The appropriate next step would be to test for the JAK2 V617F mutation. This patient likely has polycythemia vera (PV), a myeloproliferative neoplasm (MPN). Symptoms include generalized pruritus that often worsens after bathing, erythromelalgia (a burning sensation in the palms and soles), and hypermetabolic symptoms such as fever, weight loss, and sweating. On physical examination, patients may have plethora and hepatosplenomegaly. Twenty percent of patients experience arterial or venous thrombosis as their initial symptom. PV and the other MPNs predispose to the development of the Budd-Chiari syndrome (BCS), which is characterized by hepatic venous outflow tract obstruction (including the suprahepatic inferior vena cava) and other intra-abdominal thromboses, such as thrombosis of the portal, superior mesenteric, or splenic vein. Abdominal pain, ascites, liver and spleen enlargement, and portal hypertension occur with symptomatic BCS. Ninety-five percent of patients with PV have the JAK2 mutation, so it is an appropriate confirmatory test for suspected PV. Anticoagulant therapy is recommended for all patients with BCS regardless of whether an underlying prothrombotic disorder is discovered. Phlebotomy to normalize the hematocrit (goal <45% in men, <42% in women) is indicated, and adding the myelosuppressive agent hydroxyurea to phlebotomy decreases thrombotic events in patients with PV.

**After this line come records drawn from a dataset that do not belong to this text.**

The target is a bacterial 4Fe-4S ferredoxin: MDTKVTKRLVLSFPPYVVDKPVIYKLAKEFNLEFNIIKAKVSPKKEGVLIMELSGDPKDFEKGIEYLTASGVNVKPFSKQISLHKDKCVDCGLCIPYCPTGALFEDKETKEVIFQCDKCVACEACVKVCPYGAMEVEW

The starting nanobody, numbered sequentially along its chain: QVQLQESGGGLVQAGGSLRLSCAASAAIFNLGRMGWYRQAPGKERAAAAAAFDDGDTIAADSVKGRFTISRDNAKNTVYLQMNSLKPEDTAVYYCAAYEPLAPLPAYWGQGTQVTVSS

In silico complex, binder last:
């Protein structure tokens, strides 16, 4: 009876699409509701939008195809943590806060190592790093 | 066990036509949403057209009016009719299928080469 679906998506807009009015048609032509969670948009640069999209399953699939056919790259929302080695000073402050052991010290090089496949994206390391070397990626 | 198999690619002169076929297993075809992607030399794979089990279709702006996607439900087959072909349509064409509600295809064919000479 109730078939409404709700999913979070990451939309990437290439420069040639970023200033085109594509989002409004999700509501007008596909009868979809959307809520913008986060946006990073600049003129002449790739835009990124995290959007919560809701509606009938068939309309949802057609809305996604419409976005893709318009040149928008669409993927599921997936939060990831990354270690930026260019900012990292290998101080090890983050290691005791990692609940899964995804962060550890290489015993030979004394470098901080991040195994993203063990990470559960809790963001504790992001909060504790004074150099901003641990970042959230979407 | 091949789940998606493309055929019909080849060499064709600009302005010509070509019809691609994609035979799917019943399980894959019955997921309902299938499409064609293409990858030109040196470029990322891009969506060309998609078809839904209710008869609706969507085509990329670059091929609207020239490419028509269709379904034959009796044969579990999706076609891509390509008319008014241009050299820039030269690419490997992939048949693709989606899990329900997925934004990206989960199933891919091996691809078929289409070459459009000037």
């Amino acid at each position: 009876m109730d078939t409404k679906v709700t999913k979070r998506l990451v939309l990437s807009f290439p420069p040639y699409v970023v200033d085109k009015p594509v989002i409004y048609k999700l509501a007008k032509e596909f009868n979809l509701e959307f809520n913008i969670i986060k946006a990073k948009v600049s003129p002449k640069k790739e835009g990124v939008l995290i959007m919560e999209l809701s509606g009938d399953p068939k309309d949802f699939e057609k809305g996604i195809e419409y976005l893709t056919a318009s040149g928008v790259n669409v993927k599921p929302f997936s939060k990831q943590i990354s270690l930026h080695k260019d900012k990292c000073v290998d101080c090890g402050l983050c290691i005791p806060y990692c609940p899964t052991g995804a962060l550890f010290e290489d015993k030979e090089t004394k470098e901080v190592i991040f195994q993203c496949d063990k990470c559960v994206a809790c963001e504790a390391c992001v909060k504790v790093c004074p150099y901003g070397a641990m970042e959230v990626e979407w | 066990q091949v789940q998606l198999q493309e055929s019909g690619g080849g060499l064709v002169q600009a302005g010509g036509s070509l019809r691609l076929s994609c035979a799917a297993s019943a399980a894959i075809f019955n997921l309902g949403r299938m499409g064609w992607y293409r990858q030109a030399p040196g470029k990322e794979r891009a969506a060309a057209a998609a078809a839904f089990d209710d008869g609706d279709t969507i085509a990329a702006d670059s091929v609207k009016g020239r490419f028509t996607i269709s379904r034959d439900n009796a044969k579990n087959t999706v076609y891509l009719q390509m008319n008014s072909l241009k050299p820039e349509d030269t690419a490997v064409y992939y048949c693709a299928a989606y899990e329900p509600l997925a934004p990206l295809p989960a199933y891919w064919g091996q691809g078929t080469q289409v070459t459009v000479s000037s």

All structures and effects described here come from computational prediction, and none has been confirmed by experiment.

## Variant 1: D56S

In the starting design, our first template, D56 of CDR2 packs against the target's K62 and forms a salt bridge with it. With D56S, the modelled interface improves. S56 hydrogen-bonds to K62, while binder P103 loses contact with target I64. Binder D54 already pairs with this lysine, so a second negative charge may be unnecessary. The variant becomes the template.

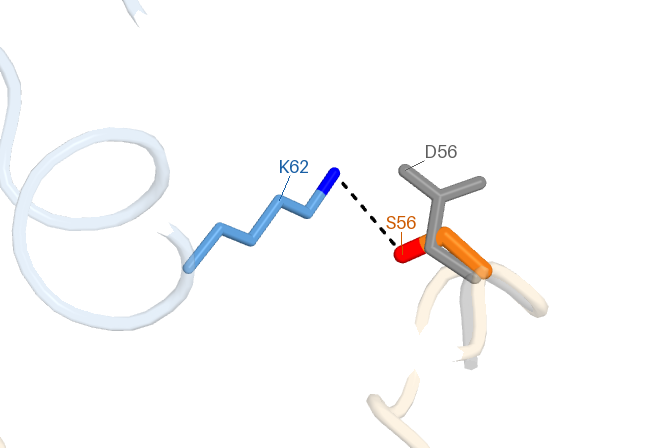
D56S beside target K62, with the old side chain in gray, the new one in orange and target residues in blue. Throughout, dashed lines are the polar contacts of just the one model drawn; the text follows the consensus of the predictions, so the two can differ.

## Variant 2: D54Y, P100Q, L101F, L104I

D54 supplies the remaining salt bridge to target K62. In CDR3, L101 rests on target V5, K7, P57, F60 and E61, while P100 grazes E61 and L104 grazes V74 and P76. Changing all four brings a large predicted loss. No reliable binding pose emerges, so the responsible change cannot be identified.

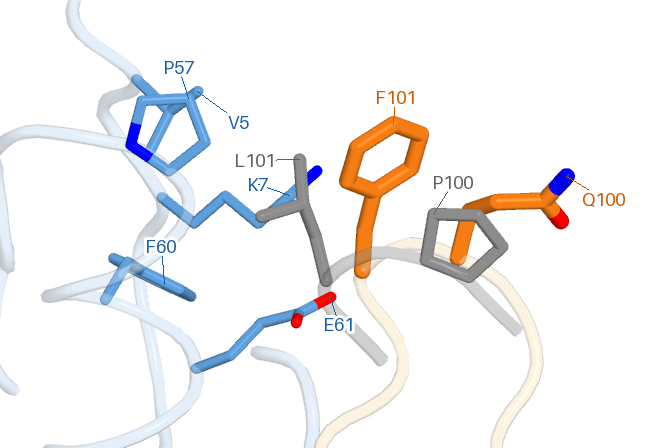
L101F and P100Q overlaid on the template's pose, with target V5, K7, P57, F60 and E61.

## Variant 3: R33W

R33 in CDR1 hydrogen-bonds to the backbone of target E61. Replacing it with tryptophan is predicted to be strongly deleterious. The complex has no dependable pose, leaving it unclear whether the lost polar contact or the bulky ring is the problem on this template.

Bone marrow aspirate and biopsy findings are nonspecific in PV; they may show an increased number of megakaryocytes in a moderately to markedly hypercellular marrow and an increase in reticulin. Because they are not diagnostic and the procedure is invasive, bone marrow biopsy is typically unnecessary and is not an appropriate early diagnostic test.
Although factor V Leiden is a risk factor for venous thromboembolism, it would not explain the patient's erythrocytosis, leukocytosis, or thrombocytosis. Therefore, it is not a helpful test to perform in this patient.
Paroxysmal nocturnal hemoglobinuria (PNH) is an acquired clonal stem cell disorder that should be considered in patients with hemolytic anemia, pancytopenia, or unprovoked atypical thrombosis. Thrombotic complications of PNH may occur in atypical locations, such as the hepatic veins (BCS) or mesenteric or cerebral circulation, and develop more frequently in patients with large PNH clones. PNH is diagnosed by flow cytometry, which can detect CD55 and CD59 deficiency on the surface of peripheral erythrocytes or leukocytes. Erythrocytosis, leukocytosis, thrombocythemia, and generalized pruritus are not typical for PNH.